Outside the window, miles of broad-shouldered grey tower blocks queued into the distance. We drove passed windowless shops with fur-wrapped babushkas heaving open iron doors. The neon lights of petrol stations provided the only colour in the white and grey.
Arriving at a housing estate of identical five floor apartment blocks, I entered a wardrobe of a lift lined with different colours of chewing gum and made our way up to a hallway of heavy duty doors - most lined with a heavy leather-like padding. Every building and every room was formidable and impenetrable. The only thing Russians really fear is the cold.
From the sixties to the eighties, respective General Secretaries of the Soviet Union Nikita Khrushchev and then Leonid Brezhnev built hundreds of five to nine floor apartment buildings in micro districts containing playgrounds, small green areas and shops.
The scale of these micro districts is immense. Row upon row of identical building blocks, featureless but for small windows and iron doors. Mint green is everywhere from outside railings to the lower half of interior communal rooms. While other cities are a mix of different eras of building, beautifully pressed together, Moscow was a colossal expanse of blocks.
In the UK, we have the occasional tower block poking above miles of two-floor houses. Our estates are more likely to be tessellated mazes of the same house copied and pasted a thousand times and domino rows of wooden fences.
Moscow didn’t face the same level of reconstruction as other European countries after WW2. The German army had been exhausted by the time it reached Moscow and although a lot of Moscovites died (about half a million), the city wasn’t flattened. But WW2 and the strengthening of the Soviet Union did mean a population boost for Moscow from the rest of the union hence the development of these identical micro districts.
The family I visited in Moscow moved around but always lived on the edge of the city, and there are no suburbs. The blocks assembled until they meet forest. To the outsider, there doesn’t appear to be any middle class - just a parade of breeze block estates, Darwinian parking, police cars in lay-bys flagging down drivers for cash, babushkas in fur, concrete playgrounds, supermarkets with aisles of pink sausage and alkashees singing in the night.

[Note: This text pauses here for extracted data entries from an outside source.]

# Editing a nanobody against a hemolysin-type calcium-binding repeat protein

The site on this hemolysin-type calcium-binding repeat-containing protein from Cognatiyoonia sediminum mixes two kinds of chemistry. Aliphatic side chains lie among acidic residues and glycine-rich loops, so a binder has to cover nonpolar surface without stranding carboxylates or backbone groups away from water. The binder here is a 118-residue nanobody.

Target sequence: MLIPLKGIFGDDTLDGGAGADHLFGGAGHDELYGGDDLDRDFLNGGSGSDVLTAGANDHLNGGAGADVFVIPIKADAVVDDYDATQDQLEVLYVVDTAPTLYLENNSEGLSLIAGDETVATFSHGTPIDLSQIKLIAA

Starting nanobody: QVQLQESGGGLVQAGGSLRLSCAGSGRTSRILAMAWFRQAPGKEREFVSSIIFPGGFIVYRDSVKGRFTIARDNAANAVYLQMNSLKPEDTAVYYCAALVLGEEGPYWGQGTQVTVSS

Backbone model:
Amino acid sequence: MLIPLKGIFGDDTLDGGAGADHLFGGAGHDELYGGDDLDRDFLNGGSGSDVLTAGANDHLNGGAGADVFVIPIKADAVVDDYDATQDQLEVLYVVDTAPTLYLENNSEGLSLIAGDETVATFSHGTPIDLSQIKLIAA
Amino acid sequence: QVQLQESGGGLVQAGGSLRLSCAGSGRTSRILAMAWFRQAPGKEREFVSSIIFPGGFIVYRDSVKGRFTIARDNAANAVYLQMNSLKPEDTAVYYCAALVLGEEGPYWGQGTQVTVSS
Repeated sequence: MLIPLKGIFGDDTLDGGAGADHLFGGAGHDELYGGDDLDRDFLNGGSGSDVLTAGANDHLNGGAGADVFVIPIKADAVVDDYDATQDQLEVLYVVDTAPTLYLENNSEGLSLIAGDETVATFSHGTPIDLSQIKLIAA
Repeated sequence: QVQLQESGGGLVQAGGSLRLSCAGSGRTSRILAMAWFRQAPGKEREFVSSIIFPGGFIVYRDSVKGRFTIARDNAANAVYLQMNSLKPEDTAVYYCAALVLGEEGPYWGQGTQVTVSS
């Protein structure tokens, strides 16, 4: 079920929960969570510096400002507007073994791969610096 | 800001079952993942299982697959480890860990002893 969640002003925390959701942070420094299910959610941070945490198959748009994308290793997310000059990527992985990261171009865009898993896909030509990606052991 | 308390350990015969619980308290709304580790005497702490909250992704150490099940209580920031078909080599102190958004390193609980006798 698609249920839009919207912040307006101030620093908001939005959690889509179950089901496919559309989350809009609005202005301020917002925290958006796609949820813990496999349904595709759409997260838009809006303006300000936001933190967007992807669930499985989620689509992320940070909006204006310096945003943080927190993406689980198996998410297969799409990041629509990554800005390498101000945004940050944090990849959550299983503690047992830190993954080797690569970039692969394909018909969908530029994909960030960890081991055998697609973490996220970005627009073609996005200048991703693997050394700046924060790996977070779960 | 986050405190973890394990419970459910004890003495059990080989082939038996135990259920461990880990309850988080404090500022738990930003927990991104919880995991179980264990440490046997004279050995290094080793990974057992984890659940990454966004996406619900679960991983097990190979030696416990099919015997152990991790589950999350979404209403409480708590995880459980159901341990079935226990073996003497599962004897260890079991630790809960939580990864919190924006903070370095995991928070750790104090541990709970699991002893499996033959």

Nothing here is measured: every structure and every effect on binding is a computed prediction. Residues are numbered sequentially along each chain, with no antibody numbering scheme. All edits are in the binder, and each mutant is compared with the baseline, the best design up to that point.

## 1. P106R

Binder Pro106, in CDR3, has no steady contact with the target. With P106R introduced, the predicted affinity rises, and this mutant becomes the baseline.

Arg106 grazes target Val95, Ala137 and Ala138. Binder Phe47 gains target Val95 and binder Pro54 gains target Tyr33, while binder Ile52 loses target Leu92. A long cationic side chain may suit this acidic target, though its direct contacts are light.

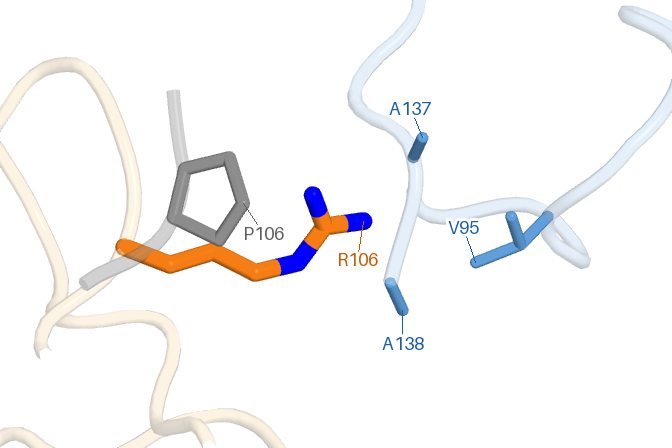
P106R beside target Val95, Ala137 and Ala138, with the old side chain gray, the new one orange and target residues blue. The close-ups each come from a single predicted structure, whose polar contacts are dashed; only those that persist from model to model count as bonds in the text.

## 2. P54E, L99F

I only wish digital and phone cameras had been better at the time I was visiting Moscow, or that I had continued using film. I was at least privileged in that I was able to see more of Moscow than Red Square and the nearby high end Gum shopping centre.
I loved everyone I met in Moscow. They are fortified. They have fought the cold, the Nazis and each other. A friend from the UK came to Russia to my wedding and she had an amazing encounter that really summarised my experience. She was in a supermarket trying to buy bananas and a local helped her weigh them. She said “Spazbo” (almost ‘thank you’ in Russian) and the local smiled and said “Friend!”.